### TASK MATERIAL ###
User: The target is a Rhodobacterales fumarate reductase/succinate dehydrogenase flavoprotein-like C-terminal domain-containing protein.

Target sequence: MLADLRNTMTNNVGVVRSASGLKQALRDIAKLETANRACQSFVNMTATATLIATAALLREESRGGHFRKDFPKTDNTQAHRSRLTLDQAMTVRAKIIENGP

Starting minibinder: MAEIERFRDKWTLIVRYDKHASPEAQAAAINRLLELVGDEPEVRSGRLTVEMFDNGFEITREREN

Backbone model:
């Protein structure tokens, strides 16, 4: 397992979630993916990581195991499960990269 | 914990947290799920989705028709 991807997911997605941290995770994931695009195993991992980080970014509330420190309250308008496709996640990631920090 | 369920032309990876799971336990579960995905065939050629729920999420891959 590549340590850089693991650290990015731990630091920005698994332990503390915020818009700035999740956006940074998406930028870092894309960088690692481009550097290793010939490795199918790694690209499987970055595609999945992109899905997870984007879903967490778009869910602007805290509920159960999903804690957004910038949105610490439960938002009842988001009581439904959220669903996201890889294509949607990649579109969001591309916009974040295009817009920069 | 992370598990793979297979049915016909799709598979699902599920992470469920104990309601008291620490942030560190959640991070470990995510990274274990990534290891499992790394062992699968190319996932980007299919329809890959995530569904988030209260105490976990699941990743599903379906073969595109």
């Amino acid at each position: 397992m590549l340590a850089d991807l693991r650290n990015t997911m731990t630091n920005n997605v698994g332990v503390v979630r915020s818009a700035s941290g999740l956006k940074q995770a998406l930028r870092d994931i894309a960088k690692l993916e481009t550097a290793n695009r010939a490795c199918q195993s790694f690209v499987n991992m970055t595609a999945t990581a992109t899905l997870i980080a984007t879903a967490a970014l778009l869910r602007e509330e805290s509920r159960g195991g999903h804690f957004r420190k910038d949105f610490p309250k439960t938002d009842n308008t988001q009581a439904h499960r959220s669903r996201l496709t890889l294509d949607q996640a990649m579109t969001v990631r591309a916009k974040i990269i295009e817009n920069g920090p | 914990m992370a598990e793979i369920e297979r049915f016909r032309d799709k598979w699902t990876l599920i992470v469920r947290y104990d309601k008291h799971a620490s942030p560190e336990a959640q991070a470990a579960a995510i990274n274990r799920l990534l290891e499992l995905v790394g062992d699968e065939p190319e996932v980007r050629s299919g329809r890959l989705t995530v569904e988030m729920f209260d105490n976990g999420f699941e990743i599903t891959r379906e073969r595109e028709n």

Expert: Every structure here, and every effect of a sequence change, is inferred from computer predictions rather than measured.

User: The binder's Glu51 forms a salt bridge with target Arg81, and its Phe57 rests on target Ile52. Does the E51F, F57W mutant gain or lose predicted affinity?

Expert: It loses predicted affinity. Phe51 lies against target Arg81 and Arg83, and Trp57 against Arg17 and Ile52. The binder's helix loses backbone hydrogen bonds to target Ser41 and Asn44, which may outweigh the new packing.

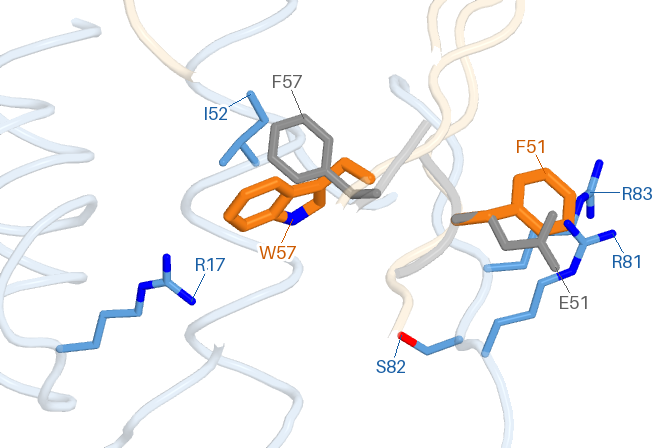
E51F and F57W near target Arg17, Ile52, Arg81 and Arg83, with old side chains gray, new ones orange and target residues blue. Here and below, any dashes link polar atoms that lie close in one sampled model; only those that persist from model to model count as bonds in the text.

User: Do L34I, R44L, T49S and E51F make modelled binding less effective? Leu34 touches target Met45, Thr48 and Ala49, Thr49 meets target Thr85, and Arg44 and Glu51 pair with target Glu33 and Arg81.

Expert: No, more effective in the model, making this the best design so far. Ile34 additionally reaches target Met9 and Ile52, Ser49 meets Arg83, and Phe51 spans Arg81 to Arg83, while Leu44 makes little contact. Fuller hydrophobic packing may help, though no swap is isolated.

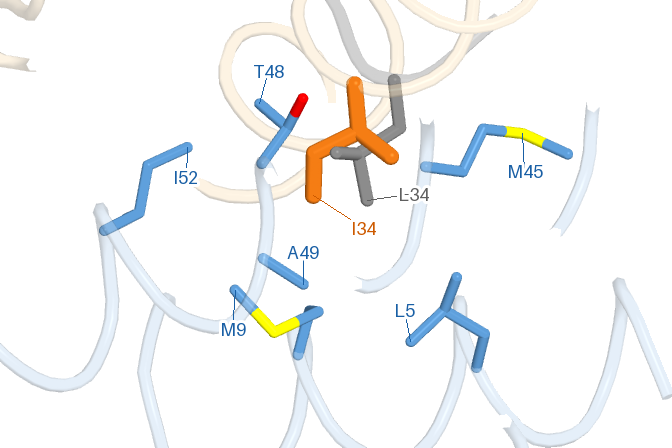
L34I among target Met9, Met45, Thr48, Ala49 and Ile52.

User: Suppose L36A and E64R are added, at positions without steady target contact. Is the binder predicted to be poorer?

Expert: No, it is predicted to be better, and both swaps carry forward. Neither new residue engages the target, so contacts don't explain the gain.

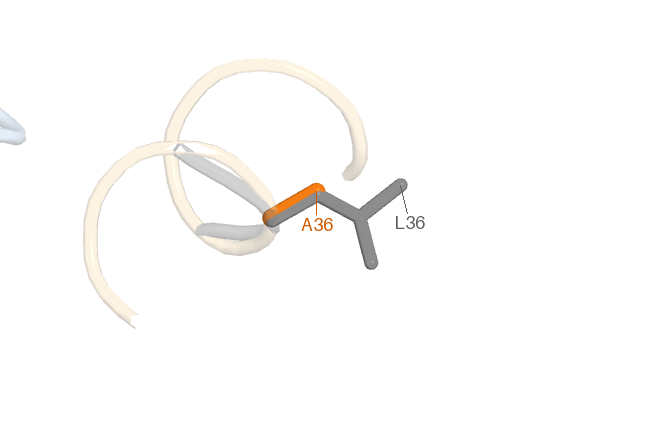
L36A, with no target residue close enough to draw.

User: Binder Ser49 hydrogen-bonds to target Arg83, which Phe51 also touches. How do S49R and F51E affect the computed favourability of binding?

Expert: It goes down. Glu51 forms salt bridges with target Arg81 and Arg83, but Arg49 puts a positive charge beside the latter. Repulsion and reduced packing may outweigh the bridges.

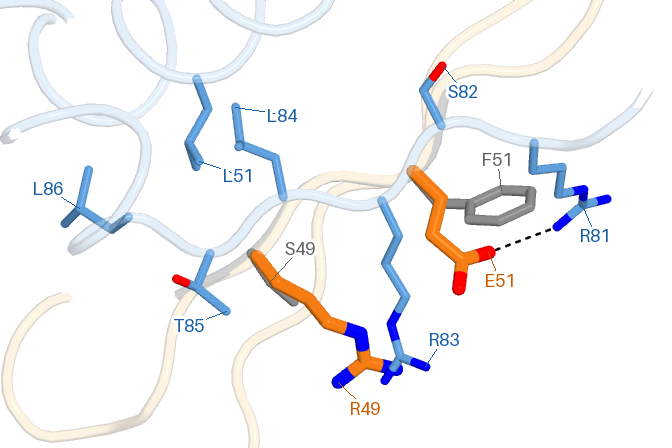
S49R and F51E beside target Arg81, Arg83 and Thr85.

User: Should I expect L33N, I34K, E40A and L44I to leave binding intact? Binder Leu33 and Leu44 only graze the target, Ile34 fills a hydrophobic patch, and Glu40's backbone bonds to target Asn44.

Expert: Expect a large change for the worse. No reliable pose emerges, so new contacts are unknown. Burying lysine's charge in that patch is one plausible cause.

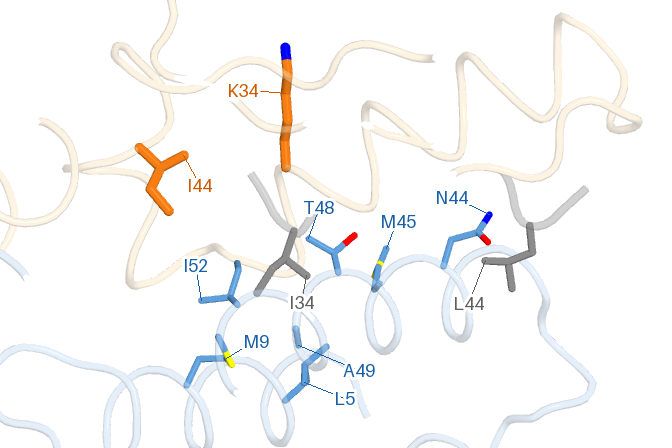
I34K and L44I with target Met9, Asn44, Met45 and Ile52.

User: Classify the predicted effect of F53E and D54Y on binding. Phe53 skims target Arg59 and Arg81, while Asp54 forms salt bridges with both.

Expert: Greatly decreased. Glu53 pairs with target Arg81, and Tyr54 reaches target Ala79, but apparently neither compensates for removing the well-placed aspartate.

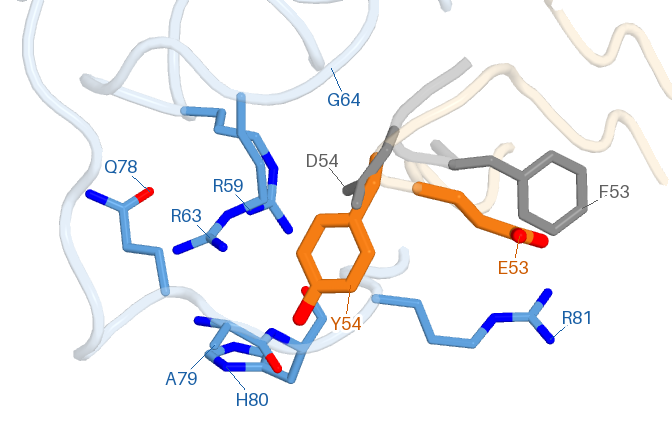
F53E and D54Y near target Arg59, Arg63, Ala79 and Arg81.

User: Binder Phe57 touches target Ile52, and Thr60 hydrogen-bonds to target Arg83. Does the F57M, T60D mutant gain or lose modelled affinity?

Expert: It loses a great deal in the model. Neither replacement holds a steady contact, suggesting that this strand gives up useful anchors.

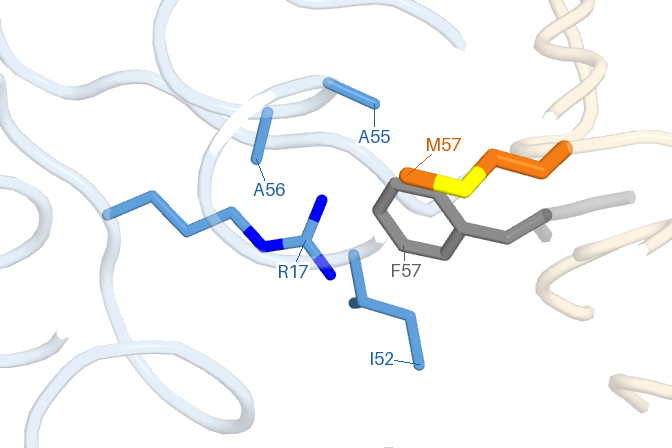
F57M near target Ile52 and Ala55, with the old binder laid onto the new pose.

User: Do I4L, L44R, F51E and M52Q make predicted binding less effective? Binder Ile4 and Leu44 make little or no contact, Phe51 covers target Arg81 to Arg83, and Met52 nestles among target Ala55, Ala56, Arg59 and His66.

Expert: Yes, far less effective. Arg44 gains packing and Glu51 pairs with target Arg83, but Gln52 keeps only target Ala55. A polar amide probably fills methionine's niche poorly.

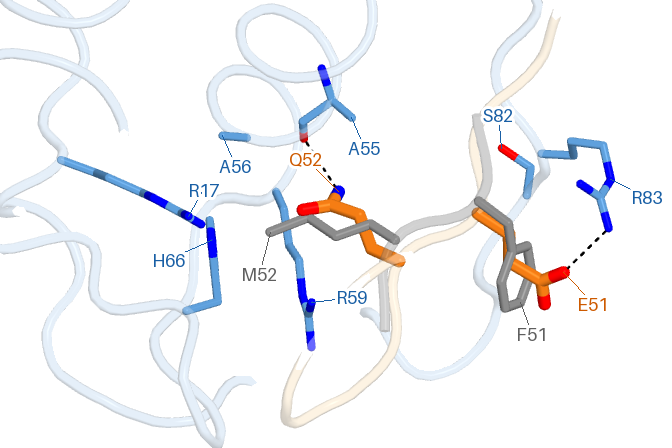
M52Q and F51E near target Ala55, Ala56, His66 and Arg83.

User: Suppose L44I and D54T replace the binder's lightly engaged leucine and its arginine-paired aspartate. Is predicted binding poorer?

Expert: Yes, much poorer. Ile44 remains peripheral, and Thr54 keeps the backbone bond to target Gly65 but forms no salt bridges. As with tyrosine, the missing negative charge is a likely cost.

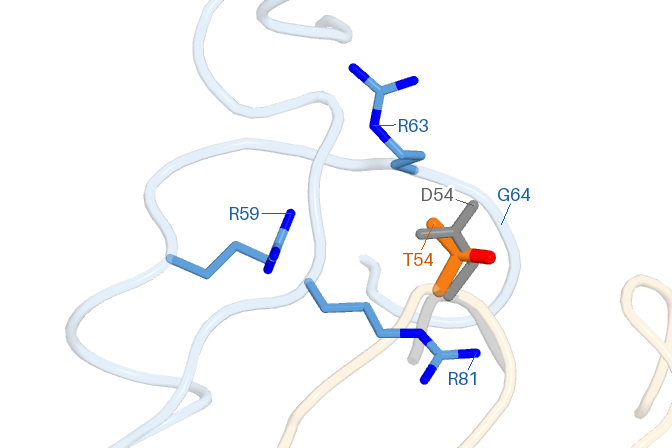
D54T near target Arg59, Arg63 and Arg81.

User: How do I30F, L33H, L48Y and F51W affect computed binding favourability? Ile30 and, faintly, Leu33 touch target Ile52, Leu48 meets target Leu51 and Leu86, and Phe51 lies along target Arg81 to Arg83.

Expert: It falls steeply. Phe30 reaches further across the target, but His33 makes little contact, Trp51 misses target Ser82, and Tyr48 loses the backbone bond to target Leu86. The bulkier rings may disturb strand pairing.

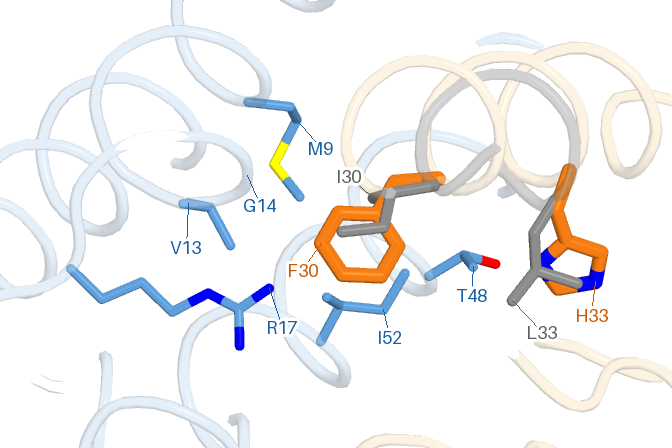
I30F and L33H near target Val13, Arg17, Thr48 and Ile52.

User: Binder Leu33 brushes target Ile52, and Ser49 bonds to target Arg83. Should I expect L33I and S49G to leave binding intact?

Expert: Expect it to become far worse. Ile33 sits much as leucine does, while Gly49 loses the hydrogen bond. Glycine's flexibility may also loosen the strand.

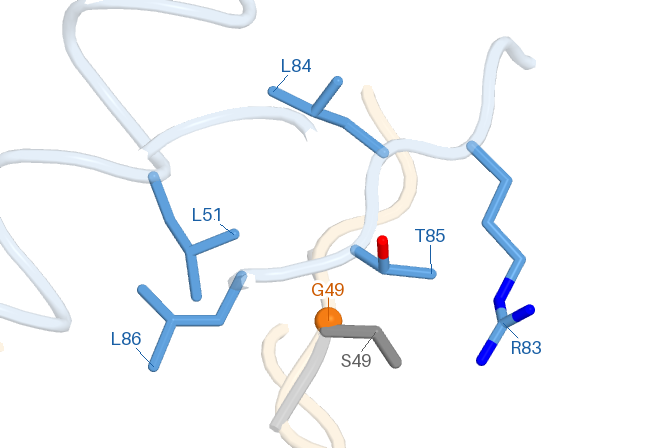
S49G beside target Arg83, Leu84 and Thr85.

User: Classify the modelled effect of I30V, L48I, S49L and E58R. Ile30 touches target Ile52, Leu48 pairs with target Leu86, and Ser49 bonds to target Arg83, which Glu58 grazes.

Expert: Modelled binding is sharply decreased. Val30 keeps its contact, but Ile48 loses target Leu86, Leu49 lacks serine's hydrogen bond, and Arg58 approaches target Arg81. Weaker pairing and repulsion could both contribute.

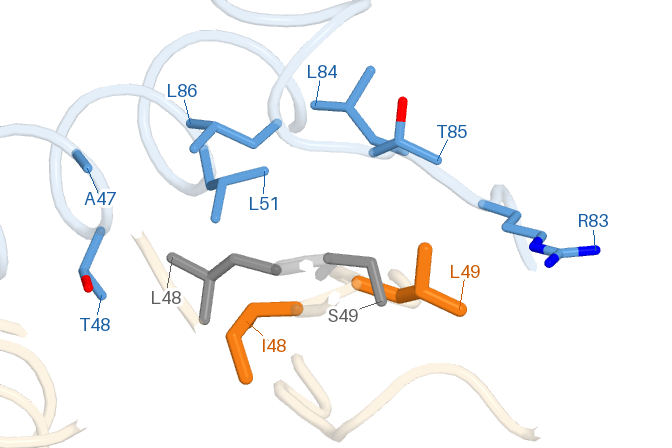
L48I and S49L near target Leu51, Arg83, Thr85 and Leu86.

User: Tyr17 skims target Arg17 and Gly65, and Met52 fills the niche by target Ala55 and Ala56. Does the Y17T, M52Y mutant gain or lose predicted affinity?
###
REQUIREMENT
What you return must match the records above exactly, minus any images.

ANSWER SPACE
User: The target is a Rhodobacterales fumarate reductase/succinate dehydrogenase flavoprotein-like C-terminal domain-containing protein.

Target sequence: MLADLRNTMTNNVGVVRSASGLKQALRDIAKLETANRACQSFVNMTATATLIATAALLREESRGGHFRKDFPKTDNTQAHRSRLTLDQAMTVRAKIIENGP

Starting minibinder: MAEIERFRDKWTLIVRYDKHASPEAQAAAINRLLELVGDEPEVRSGRLTVEMFDNGFEITREREN

Backbone model:
């Protein structure tokens, strides 16, 4: 397992979630993916990581195991499960990269 | 914990947290799920989705028709 991807997911997605941290995770994931695009195993991992980080970014509330420190309250308008496709996640990631920090 | 369920032309990876799971336990579960995905065939050629729920999420891959 590549340590850089693991650290990015731990630091920005698994332990503390915020818009700035999740956006940074998406930028870092894309960088690692481009550097290793010939490795199918790694690209499987970055595609999945992109899905997870984007879903967490778009869910602007805290509920159960999903804690957004910038949105610490439960938002009842988001009581439904959220669903996201890889294509949607990649579109969001591309916009974040295009817009920069 | 992370598990793979297979049915016909799709598979699902599920992470469920104990309601008291620490942030560190959640991070470990995510990274274990990534290891499992790394062992699968190319996932980007299919329809890959995530569904988030209260105490976990699941990743599903379906073969595109």
């Amino acid at each position: 397992m590549l340590a850089d991807l693991r650290n990015t997911m731990t630091n920005n997605v698994g332990v503390v979630r915020s818009a700035s941290g999740l956006k940074q995770a998406l930028r870092d994931i894309a960088k690692l993916e481009t550097a290793n695009r010939a490795c199918q195993s790694f690209v499987n991992m970055t595609a999945t990581a992109t899905l997870i980080a984007t879903a967490a970014l778009l869910r602007e509330e805290s509920r159960g195991g999903h804690f957004r420190k910038d949105f610490p309250k439960t938002d009842n308008t988001q009581a439904h499960r959220s669903r996201l496709t890889l294509d949607q996640a990649m579109t969001v990631r591309a916009k974040i990269i295009e817009n920069g920090p | 914990m992370a598990e793979i369920e297979r049915f016909r032309d799709k598979w699902t990876l599920i992470v469920r947290y104990d309601k008291h799971a620490s942030p560190e336990a959640q991070a470990a579960a995510i990274n274990r799920l990534l290891e499992l995905v790394g062992d699968e065939p190319e996932v980007r050629s299919g329809r890959l989705t995530v569904e988030m729920f209260d105490n976990g999420f699941e990743i599903t891959r379906e073969r595109e028709n």

Expert: Every structure here, and every effect of a sequence change, is inferred from computer predictions rather than measured.

User: The binder's Glu51 forms a salt bridge with target Arg81, and its Phe57 rests on target Ile52. Does the E51F, F57W mutant gain or lose predicted affinity?

Expert: It loses predicted affinity. Phe51 lies against target Arg81 and Arg83, and Trp57 against Arg17 and Ile52. The binder's helix loses backbone hydrogen bonds to target Ser41 and Asn44, which may outweigh the new packing.

E51F and F57W near target Arg17, Ile52, Arg81 and Arg83, with old side chains gray, new ones orange and target residues blue. Here and below, any dashes link polar atoms that lie close in one sampled model; only those that persist from model to model count as bonds in the text.

User: Do L34I, R44L, T49S and E51F make modelled binding less effective? Leu34 touches target Met45, Thr48 and Ala49, Thr49 meets target Thr85, and Arg44 and Glu51 pair with target Glu33 and Arg81.

Expert: No, more effective in the model, making this the best design so far. Ile34 additionally reaches target Met9 and Ile52, Ser49 meets Arg83, and Phe51 spans Arg81 to Arg83, while Leu44 makes little contact. Fuller hydrophobic packing may help, though no swap is isolated.

L34I among target Met9, Met45, Thr48, Ala49 and Ile52.

User: Suppose L36A and E64R are added, at positions without steady target contact. Is the binder predicted to be poorer?

Expert: No, it is predicted to be better, and both swaps carry forward. Neither new residue engages the target, so contacts don't explain the gain.

L36A, with no target residue close enough to draw.

User: Binder Ser49 hydrogen-bonds to target Arg83, which Phe51 also touches. How do S49R and F51E affect the computed favourability of binding?

Expert: It goes down. Glu51 forms salt bridges with target Arg81 and Arg83, but Arg49 puts a positive charge beside the latter. Repulsion and reduced packing may outweigh the bridges.

S49R and F51E beside target Arg81, Arg83 and Thr85.

User: Should I expect L33N, I34K, E40A and L44I to leave binding intact? Binder Leu33 and Leu44 only graze the target, Ile34 fills a hydrophobic patch, and Glu40's backbone bonds to target Asn44.

Expert: Expect a large change for the worse. No reliable pose emerges, so new contacts are unknown. Burying lysine's charge in that patch is one plausible cause.

I34K and L44I with target Met9, Asn44, Met45 and Ile52.

User: Classify the predicted effect of F53E and D54Y on binding. Phe53 skims target Arg59 and Arg81, while Asp54 forms salt bridges with both.

Expert: Greatly decreased. Glu53 pairs with target Arg81, and Tyr54 reaches target Ala79, but apparently neither compensates for removing the well-placed aspartate.

F53E and D54Y near target Arg59, Arg63, Ala79 and Arg81.

User: Binder Phe57 touches target Ile52, and Thr60 hydrogen-bonds to target Arg83. Does the F57M, T60D mutant gain or lose modelled affinity?

Expert: It loses a great deal in the model. Neither replacement holds a steady contact, suggesting that this strand gives up useful anchors.

F57M near target Ile52 and Ala55, with the old binder laid onto the new pose.

User: Do I4L, L44R, F51E and M52Q make predicted binding less effective? Binder Ile4 and Leu44 make little or no contact, Phe51 covers target Arg81 to Arg83, and Met52 nestles among target Ala55, Ala56, Arg59 and His66.

Expert: Yes, far less effective. Arg44 gains packing and Glu51 pairs with target Arg83, but Gln52 keeps only target Ala55. A polar amide probably fills methionine's niche poorly.

M52Q and F51E near target Ala55, Ala56, His66 and Arg83.

User: Suppose L44I and D54T replace the binder's lightly engaged leucine and its arginine-paired aspartate. Is predicted binding poorer?

Expert: Yes, much poorer. Ile44 remains peripheral, and Thr54 keeps the backbone bond to target Gly65 but forms no salt bridges. As with tyrosine, the missing negative charge is a likely cost.

D54T near target Arg59, Arg63 and Arg81.

User: How do I30F, L33H, L48Y and F51W affect computed binding favourability? Ile30 and, faintly, Leu33 touch target Ile52, Leu48 meets target Leu51 and Leu86, and Phe51 lies along target Arg81 to Arg83.

Expert: It falls steeply. Phe30 reaches further across the target, but His33 makes little contact, Trp51 misses target Ser82, and Tyr48 loses the backbone bond to target Leu86. The bulkier rings may disturb strand pairing.

I30F and L33H near target Val13, Arg17, Thr48 and Ile52.

User: Binder Leu33 brushes target Ile52, and Ser49 bonds to target Arg83. Should I expect L33I and S49G to leave binding intact?

Expert: Expect it to become far worse. Ile33 sits much as leucine does, while Gly49 loses the hydrogen bond. Glycine's flexibility may also loosen the strand.

S49G beside target Arg83, Leu84 and Thr85.

User: Classify the modelled effect of I30V, L48I, S49L and E58R. Ile30 touches target Ile52, Leu48 pairs with target Leu86, and Ser49 bonds to target Arg83, which Glu58 grazes.

Expert: Modelled binding is sharply decreased. Val30 keeps its contact, but Ile48 loses target Leu86, Leu49 lacks serine's hydrogen bond, and Arg58 approaches target Arg81. Weaker pairing and repulsion could both contribute.

L48I and S49L near target Leu51, Arg83, Thr85 and Leu86.

User: Tyr17 skims target Arg17 and Gly65, and Met52 fills the niche by target Ala55 and Ala56. Does the Y17T, M52Y mutant gain or lose predicted affinity?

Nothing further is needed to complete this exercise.